Analysts say the way the UML has lost its moral ground is one thing of late but what is spectacular is Gyawali has been badly exposed.
“I have no doubt Gyawali, Subas Nembang and Shankar Pokharel among others are giving a boost to the Oli tendency,” said Rajendra Maharjan, a political analyst who is also a columnist for the Post’s sister paper Kantipur.
Nembang, who chaired the Constituent Assembly for both of its terms, refused to speak a single word after Oli dissolved the House. A video clip of Nembang had gone viral, in which he was heard saying the constitution does not allow a majority prime minister to dissolve the House and such a provision was included in view of the past experiences of prime ministers dissolving the House at their whims.
While Nembang refused to comment on the matter saying that the House dissolution case was sub judice in court, Gyawali continued to defend Oli.
In an interview with Setopati, Gyawali even went on to describe the country’s current political system as “democracy with Nepali flavour”, something which many failed to decipher. Some tried to draw a parallel with what King Mahendra asserted after seizing power in 1960, saying Nepal needed a partyless Panchayat system to suit the country’s “air, water and soil”.

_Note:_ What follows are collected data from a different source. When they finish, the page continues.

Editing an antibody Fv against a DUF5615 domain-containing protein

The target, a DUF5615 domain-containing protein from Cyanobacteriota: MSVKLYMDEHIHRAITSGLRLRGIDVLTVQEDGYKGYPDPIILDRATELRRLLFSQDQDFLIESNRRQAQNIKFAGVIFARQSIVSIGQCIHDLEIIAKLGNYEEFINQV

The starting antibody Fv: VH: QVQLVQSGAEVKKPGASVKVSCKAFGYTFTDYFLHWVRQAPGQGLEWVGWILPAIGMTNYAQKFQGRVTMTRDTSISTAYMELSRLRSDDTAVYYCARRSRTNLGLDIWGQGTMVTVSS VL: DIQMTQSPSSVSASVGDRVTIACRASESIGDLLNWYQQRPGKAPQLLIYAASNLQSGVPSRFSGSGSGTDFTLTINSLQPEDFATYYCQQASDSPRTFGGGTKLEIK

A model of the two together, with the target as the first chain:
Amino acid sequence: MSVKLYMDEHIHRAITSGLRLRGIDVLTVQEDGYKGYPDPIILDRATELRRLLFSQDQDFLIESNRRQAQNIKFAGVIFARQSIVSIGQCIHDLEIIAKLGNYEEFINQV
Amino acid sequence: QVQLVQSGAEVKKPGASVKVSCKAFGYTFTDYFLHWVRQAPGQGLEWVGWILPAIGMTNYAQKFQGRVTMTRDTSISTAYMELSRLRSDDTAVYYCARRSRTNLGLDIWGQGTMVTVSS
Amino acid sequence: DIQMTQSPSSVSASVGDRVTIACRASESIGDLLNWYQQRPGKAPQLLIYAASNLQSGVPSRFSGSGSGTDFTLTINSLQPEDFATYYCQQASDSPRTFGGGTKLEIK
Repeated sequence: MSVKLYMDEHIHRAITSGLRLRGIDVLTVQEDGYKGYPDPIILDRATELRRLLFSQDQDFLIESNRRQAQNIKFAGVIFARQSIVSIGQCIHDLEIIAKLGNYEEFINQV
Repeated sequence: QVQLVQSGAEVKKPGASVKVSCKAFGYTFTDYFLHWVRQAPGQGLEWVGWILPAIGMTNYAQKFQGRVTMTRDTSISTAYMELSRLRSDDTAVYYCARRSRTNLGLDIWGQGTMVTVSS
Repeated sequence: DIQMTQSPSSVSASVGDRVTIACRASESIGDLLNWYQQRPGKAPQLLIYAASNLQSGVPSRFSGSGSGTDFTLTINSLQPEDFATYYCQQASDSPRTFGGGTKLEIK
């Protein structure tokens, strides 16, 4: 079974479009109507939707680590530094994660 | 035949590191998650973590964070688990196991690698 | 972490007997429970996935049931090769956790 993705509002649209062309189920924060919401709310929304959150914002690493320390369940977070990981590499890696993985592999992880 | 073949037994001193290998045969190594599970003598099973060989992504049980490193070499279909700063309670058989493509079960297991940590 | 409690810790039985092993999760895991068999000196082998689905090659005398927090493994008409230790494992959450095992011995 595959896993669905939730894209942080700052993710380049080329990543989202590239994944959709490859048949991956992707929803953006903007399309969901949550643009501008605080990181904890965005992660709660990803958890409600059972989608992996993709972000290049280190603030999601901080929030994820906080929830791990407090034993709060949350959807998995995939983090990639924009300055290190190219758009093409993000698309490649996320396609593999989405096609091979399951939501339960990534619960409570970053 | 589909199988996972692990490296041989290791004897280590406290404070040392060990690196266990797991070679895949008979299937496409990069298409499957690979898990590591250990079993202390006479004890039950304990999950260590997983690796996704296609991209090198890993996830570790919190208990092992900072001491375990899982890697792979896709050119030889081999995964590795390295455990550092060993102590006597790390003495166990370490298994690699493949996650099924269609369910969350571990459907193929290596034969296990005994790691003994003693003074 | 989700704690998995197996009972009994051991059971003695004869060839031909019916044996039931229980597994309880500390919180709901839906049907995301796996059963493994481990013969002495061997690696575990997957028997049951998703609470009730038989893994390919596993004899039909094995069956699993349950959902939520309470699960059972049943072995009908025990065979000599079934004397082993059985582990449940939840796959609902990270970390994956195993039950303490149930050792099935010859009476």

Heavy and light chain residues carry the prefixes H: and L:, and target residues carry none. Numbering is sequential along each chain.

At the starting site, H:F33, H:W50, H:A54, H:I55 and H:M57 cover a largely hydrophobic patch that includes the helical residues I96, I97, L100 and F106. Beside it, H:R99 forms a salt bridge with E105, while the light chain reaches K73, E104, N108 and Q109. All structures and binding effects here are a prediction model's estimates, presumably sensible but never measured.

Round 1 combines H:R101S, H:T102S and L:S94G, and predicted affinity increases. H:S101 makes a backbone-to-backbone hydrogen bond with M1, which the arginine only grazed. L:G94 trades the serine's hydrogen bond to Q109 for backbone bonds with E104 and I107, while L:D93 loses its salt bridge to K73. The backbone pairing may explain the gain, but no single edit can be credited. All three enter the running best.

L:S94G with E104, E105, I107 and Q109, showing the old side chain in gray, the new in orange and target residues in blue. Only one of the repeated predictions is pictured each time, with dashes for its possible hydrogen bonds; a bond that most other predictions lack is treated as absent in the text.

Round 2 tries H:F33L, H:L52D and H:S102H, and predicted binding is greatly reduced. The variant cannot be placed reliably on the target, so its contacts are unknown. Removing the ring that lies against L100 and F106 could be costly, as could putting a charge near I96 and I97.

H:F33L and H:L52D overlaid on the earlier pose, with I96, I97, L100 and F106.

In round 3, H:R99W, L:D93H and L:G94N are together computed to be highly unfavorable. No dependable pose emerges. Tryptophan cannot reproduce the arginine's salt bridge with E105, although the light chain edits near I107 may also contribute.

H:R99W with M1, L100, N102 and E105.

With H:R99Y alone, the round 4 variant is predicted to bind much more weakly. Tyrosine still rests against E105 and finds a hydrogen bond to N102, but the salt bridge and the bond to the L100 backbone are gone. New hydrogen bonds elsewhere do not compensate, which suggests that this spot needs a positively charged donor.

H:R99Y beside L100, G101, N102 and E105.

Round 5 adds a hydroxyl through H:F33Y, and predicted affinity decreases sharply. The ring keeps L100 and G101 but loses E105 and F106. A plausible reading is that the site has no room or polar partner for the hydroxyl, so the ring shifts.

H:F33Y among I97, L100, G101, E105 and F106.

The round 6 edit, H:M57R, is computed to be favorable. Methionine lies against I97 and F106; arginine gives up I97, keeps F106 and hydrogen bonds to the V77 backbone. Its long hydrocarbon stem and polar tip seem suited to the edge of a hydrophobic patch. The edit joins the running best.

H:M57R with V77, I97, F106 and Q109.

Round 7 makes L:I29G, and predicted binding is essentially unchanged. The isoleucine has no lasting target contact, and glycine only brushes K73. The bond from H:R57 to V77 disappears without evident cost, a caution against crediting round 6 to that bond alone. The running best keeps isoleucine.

After the court revived the UML and the Maoist Centre, a struggle has been going on within the UML, as the Madhav Kumar Nepal faction is challenging Oli.
So powerful has Oli become in the UML with the sweeping powers authorised to that on March 29 he suspended Nepal and Bhim Rawal as general members of the party for six months. Days later, Oli similarly suspended Ghanashyam Bhusal and Surendra Pandey on April 1.

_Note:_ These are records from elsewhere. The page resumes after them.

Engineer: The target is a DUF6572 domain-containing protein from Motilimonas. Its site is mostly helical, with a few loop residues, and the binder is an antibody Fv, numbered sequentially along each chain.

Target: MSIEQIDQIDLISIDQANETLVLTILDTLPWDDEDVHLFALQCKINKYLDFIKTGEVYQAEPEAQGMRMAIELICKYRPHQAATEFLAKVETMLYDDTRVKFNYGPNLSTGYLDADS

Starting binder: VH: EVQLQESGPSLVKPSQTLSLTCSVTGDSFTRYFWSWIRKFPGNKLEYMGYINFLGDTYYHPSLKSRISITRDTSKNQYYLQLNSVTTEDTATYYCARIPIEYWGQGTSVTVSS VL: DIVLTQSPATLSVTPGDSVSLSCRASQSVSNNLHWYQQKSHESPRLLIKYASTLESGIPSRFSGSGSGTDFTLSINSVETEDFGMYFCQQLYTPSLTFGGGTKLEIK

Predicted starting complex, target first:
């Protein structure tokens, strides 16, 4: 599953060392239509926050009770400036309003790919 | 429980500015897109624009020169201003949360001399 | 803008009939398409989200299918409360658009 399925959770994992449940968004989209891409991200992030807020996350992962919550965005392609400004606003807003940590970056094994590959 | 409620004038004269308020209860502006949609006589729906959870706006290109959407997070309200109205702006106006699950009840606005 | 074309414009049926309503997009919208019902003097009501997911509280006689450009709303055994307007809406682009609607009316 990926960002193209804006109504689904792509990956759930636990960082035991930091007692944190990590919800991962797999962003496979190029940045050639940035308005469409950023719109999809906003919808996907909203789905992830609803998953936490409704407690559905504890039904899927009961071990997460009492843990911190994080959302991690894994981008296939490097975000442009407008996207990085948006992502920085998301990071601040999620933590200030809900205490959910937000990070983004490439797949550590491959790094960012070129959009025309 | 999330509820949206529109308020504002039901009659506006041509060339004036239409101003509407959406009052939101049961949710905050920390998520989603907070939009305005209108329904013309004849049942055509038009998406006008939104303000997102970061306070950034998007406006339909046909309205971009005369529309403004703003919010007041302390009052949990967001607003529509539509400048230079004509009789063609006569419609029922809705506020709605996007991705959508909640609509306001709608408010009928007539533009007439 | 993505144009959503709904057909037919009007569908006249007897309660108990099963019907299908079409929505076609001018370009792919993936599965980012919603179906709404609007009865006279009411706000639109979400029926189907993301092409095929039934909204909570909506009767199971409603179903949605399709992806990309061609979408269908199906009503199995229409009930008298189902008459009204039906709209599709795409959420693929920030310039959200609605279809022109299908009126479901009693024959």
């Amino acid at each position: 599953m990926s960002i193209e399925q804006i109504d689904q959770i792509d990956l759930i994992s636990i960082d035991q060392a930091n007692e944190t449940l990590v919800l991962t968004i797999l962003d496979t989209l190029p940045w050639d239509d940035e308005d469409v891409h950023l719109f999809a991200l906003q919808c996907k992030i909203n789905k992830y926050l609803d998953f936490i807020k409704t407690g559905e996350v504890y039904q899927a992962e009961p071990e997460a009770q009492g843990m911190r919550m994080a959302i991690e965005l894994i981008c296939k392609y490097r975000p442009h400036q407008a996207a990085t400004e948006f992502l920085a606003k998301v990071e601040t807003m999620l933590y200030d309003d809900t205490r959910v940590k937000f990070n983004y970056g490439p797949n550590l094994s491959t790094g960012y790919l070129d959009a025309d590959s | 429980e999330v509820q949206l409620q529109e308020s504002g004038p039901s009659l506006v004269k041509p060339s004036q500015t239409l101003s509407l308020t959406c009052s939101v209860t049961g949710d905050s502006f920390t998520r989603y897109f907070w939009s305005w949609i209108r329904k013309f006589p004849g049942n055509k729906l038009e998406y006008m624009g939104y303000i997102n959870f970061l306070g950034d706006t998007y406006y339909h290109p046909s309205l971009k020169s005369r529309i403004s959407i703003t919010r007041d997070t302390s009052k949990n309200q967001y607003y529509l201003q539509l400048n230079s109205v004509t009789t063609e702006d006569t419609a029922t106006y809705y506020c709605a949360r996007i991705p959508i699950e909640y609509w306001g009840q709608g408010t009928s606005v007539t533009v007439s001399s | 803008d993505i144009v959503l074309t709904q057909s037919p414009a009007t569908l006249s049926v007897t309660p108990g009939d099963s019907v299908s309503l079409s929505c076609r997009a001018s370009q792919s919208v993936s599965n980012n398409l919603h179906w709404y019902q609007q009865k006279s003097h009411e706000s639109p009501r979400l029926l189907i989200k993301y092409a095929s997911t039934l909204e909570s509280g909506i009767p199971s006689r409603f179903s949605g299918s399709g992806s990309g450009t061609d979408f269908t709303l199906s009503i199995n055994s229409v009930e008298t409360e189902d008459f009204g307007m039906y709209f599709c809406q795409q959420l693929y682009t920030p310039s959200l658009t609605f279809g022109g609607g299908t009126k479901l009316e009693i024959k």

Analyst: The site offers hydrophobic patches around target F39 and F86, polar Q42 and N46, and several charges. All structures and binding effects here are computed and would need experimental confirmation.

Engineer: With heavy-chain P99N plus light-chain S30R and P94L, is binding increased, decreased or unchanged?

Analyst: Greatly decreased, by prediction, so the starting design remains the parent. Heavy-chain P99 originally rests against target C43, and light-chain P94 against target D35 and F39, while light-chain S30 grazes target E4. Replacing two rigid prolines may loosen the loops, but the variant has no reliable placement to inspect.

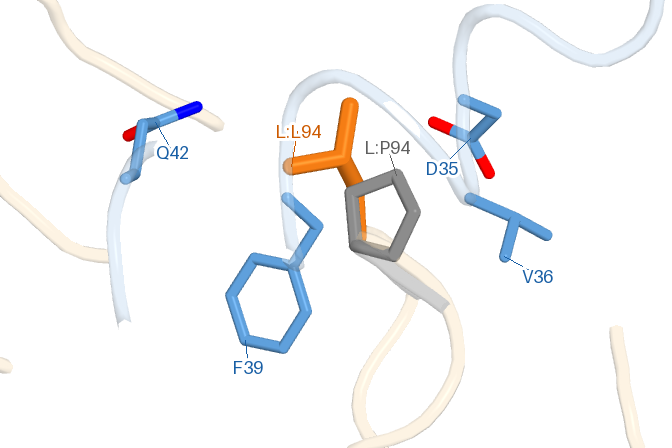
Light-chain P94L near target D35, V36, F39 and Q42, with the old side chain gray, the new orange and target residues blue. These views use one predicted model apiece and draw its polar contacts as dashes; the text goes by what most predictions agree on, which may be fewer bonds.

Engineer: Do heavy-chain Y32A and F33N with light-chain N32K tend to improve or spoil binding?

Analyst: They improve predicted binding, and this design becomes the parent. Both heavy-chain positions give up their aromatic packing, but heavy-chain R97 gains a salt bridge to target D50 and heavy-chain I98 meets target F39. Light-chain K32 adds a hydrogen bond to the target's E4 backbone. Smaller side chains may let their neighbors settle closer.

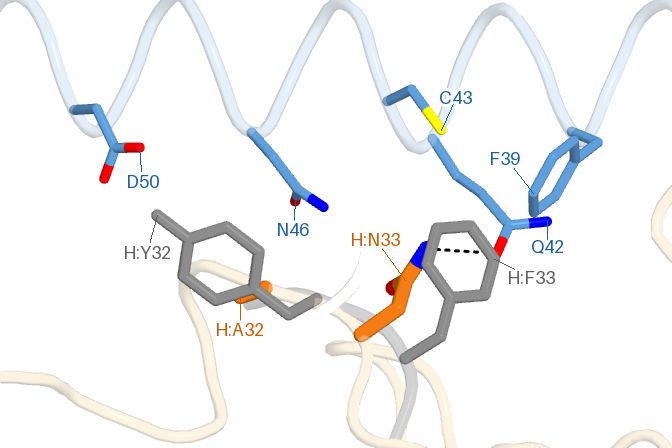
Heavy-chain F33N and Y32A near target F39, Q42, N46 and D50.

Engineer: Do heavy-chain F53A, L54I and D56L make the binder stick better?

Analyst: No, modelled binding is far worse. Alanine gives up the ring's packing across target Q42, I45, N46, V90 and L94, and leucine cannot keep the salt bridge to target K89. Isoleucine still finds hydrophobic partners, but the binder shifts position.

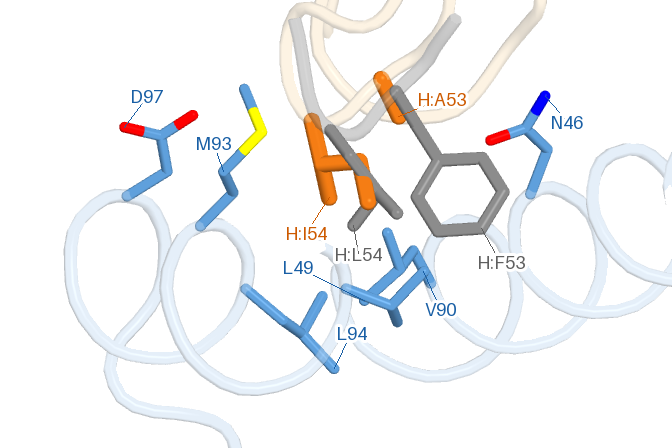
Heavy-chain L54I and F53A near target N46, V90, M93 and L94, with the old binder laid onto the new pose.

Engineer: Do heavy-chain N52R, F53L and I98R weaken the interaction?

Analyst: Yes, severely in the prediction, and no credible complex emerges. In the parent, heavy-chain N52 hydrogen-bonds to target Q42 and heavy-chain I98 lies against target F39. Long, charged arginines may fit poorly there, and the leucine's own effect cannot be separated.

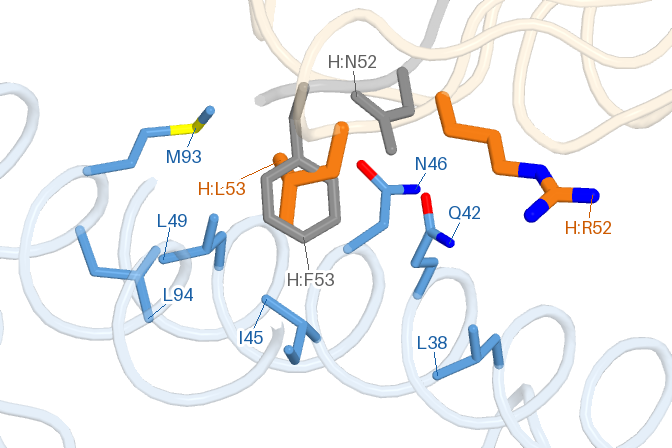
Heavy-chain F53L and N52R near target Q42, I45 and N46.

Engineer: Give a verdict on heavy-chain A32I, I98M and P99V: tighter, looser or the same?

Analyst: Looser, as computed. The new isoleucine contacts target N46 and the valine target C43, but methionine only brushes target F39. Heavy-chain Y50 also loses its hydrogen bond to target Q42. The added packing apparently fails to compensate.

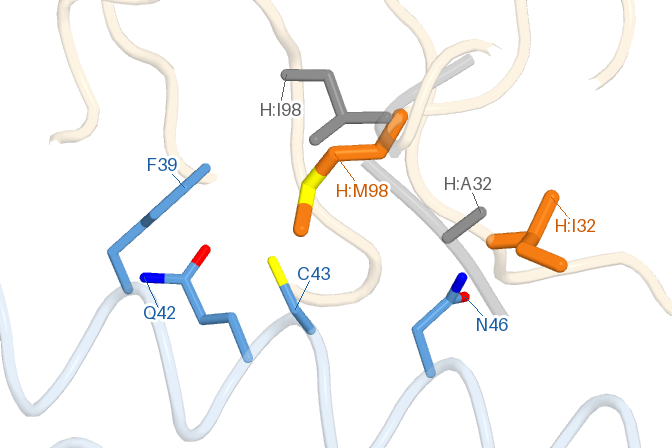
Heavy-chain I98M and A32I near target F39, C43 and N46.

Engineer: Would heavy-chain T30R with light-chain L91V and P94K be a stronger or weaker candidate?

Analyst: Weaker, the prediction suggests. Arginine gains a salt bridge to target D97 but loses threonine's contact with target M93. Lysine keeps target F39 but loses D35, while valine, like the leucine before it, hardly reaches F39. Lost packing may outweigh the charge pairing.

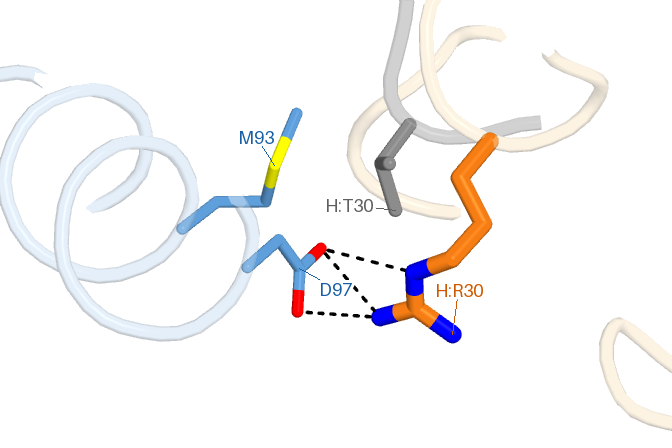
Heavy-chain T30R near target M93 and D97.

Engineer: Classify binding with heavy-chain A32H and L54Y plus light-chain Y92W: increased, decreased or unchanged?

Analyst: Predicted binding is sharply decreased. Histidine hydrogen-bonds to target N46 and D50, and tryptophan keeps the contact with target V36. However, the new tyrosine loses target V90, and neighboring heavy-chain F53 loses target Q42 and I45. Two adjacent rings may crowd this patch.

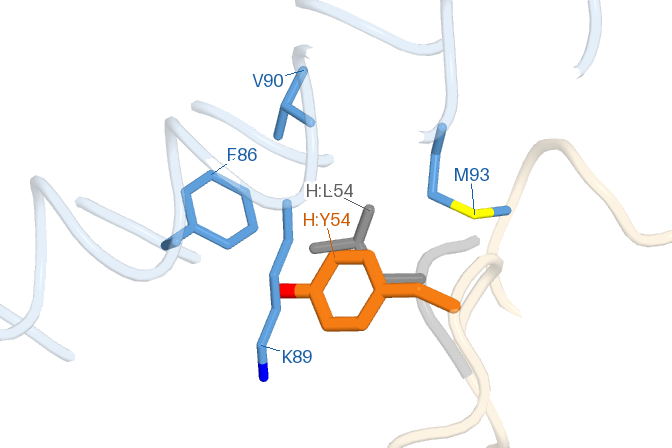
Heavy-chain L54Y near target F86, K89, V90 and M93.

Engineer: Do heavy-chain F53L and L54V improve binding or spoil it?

The Nepal faction, which also has the backing of senior leader Jhala Nath Khanal, has been building “parallel” party committees.
On Friday, four UML leaders belonging to the Nepal-Khanal faction decided to cross the floor in Karnali to save Chief Minister Mahendra Bahadur Shahi, a Maoist Centre leader, from losing his post.
Once again, it was Gyawali who quickly reacted.
In an interview with the Post’s sister paper Kantipur, Gyawali said the four leaders’ action “is inexcusable” as it was aimed at weakening the party.
The four UML leaders had defied the party whip to vote in favour of Shahi.
“This is an unpardonable step in the parliamentary system,” said Gyawali.
Analysts say if Gyawali really stood for the parliamentary system, he should have objected to Oli’s House dissolution move first.
“Gyawali, therefore, lacks authority to ask questions about political values, principles and norms,” said Maharjan.
Analysts say what happened in Karnali Province is also a strong message to Oli and his confidantes including not only Gyawali but also Gandaki Chief Minister Prithvi Subba Gurung.
While Shahi decided to seek a vote of confidence after the UML withdrew its support on March 17, Gurung in Gandaki Province prorogued the Provincial Assembly on Wednesday night fearing that a no-confidence motion was being filed against him. According to analysts, Gurung followed in his master Oli’s footsteps.
Oli too had prorogued the House of Representatives on July 2 suddenly after sensing that moves were being made to unseat him. On December 20, Oli went a step further—he dissolved the House altogether.
“The Oli faction should answer about its move in Gandaki Province before raising questions about the move of its Provincial Assembly members in Karnali,” Surendra Labh, a political commentator, told the Post. “There is a sheer lack of political culture in parties across the political spectrum, but the UML simply tops the chart.”
According to experts, while it may be a serious issue when lawmakers disobey the party directives, the UML-led government, which has made records in breaching the system, holds no moral grounds to criticise the move by its members in Karnali.
“It is an irony that the UML, which has left no opportunity to attack the constitution, governance and the parliamentary system as long as it suits it, is talking about democratic and parliamentary principles,” Shyam Shrestha, a political analyst who follows the left politics closely, told the Post. “One should lead by example to raise such moral questions against others.”